• [Data for this task]
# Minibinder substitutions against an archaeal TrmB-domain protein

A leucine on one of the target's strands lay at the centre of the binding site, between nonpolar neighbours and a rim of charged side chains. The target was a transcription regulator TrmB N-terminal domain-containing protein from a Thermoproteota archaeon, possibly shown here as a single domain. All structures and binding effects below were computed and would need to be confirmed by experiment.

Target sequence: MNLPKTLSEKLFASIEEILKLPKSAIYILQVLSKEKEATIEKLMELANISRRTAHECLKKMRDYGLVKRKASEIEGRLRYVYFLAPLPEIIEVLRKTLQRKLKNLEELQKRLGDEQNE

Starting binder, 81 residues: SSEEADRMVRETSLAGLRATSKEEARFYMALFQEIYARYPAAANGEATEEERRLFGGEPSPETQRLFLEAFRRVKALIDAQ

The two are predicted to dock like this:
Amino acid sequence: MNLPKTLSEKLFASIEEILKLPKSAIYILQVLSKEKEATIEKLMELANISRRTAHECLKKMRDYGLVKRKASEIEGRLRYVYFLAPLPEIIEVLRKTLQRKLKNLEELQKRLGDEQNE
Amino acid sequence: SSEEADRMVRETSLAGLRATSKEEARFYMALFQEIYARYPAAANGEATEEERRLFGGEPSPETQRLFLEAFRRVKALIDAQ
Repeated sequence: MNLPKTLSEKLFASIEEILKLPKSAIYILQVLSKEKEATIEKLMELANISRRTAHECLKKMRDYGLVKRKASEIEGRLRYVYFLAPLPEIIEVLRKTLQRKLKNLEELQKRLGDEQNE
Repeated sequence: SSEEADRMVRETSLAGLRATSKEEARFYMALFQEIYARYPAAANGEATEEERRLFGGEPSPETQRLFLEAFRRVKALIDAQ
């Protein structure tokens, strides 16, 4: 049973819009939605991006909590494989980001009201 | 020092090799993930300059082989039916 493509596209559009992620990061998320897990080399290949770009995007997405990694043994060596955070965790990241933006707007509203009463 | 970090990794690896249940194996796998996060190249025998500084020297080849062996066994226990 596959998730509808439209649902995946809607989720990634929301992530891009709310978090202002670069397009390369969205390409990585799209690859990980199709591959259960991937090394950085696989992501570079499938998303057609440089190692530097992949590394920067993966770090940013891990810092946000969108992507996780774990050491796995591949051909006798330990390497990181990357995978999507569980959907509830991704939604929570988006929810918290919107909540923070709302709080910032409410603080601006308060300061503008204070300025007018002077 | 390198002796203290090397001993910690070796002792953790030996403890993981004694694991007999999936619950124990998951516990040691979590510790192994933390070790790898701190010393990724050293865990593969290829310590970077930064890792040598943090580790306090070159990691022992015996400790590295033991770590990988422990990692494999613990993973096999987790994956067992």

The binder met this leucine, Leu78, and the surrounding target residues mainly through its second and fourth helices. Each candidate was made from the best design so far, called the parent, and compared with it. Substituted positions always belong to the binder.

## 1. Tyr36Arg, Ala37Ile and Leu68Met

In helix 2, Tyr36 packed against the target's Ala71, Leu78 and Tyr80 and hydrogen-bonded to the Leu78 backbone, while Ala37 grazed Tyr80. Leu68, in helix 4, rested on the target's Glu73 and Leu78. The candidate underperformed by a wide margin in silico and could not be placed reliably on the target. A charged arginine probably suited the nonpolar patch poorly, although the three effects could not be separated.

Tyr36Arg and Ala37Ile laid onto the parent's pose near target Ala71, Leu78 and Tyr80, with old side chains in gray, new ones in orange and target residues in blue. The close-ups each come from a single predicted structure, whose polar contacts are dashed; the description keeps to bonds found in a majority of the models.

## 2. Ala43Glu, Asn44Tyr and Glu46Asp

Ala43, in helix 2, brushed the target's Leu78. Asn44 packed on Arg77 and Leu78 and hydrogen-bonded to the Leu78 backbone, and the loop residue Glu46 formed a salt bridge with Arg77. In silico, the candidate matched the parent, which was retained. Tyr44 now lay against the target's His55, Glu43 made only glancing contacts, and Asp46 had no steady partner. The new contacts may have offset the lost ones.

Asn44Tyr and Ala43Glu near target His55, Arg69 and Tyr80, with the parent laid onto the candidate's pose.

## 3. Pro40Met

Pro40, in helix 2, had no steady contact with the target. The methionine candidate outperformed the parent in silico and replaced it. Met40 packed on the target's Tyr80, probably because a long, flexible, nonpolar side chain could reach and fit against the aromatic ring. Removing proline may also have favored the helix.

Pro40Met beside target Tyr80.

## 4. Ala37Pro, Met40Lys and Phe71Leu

* * *

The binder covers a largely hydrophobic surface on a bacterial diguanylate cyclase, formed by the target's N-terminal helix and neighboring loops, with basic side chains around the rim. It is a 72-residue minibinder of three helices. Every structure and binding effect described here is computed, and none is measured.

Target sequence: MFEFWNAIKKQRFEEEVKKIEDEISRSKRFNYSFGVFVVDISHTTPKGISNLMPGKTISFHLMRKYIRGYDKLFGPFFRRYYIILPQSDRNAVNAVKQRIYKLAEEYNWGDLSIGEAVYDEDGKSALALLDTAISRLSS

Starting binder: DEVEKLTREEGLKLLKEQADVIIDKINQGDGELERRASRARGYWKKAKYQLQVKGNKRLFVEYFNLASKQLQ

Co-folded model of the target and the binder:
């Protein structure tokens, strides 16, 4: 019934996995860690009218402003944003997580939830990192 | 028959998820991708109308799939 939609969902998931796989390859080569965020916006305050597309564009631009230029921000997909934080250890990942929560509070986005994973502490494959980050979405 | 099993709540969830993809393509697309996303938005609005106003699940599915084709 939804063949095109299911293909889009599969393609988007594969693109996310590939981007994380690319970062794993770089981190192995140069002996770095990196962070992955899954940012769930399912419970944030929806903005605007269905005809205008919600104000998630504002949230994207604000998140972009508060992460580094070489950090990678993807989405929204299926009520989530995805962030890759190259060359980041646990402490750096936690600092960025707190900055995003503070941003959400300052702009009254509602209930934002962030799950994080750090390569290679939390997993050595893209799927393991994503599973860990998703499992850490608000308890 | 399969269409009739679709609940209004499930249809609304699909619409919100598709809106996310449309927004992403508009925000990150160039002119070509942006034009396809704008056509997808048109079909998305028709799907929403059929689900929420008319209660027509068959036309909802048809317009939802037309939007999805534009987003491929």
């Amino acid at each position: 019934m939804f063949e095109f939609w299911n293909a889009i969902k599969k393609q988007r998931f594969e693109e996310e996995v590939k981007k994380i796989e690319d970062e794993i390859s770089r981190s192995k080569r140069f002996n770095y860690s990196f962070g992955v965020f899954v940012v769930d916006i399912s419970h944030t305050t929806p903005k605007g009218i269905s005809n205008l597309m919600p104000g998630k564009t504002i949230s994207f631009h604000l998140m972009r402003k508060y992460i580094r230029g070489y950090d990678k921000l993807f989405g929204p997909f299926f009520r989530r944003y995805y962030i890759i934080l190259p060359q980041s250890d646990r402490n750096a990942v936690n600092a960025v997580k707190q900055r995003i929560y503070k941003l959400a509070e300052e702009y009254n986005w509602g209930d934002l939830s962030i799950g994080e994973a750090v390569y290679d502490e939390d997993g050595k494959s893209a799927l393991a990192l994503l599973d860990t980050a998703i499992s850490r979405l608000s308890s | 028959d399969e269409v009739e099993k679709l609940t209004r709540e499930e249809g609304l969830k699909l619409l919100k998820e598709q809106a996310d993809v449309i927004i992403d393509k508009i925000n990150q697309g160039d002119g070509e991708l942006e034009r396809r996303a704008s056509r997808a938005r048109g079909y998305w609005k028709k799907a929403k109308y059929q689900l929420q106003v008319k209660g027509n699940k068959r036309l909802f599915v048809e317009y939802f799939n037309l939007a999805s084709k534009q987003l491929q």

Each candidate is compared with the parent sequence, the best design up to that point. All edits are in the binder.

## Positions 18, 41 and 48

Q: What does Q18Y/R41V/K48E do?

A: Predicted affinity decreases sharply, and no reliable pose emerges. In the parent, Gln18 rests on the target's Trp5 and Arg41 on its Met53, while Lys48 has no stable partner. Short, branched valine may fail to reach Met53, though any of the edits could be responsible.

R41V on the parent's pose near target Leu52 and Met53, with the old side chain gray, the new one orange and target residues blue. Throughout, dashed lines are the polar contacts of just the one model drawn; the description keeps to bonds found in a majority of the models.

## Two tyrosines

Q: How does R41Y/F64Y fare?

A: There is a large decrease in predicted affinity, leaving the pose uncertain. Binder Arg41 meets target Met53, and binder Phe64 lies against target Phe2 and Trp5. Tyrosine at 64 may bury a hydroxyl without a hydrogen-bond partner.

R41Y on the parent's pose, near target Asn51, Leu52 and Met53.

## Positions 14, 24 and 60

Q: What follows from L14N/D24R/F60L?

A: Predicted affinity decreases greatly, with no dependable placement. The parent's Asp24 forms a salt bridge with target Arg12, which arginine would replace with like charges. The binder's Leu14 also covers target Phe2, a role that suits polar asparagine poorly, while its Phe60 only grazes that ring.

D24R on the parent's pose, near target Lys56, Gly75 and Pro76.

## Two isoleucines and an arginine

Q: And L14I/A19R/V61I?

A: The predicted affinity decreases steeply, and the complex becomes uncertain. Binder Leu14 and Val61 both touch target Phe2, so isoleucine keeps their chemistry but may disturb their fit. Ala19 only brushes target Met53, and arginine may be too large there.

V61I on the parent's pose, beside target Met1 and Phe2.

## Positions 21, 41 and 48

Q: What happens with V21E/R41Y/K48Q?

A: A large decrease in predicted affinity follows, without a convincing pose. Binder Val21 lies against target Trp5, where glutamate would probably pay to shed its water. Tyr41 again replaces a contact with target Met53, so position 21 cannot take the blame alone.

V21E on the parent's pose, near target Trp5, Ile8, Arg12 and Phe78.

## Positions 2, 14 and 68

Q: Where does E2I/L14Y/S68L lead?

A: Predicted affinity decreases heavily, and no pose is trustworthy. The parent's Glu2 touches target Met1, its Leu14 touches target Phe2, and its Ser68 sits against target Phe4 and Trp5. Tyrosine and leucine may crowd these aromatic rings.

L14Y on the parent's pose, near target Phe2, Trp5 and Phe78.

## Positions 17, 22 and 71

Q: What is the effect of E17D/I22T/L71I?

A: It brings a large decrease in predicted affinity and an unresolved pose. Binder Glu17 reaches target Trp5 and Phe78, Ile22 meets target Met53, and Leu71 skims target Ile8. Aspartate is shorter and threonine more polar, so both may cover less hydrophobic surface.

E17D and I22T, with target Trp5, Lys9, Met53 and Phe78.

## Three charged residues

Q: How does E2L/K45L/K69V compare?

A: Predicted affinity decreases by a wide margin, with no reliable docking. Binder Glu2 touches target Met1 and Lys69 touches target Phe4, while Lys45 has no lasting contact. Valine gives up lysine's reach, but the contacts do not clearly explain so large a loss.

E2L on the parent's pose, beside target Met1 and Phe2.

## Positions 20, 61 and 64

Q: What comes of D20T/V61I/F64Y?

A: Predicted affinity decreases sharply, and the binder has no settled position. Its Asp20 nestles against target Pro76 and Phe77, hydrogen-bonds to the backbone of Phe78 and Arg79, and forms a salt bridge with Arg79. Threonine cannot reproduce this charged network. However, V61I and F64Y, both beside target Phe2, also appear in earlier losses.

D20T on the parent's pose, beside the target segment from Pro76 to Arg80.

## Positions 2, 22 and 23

• [To do]
Find the lines in the records above that hold the word "cannot", and give only how many there are.

• [Output]
2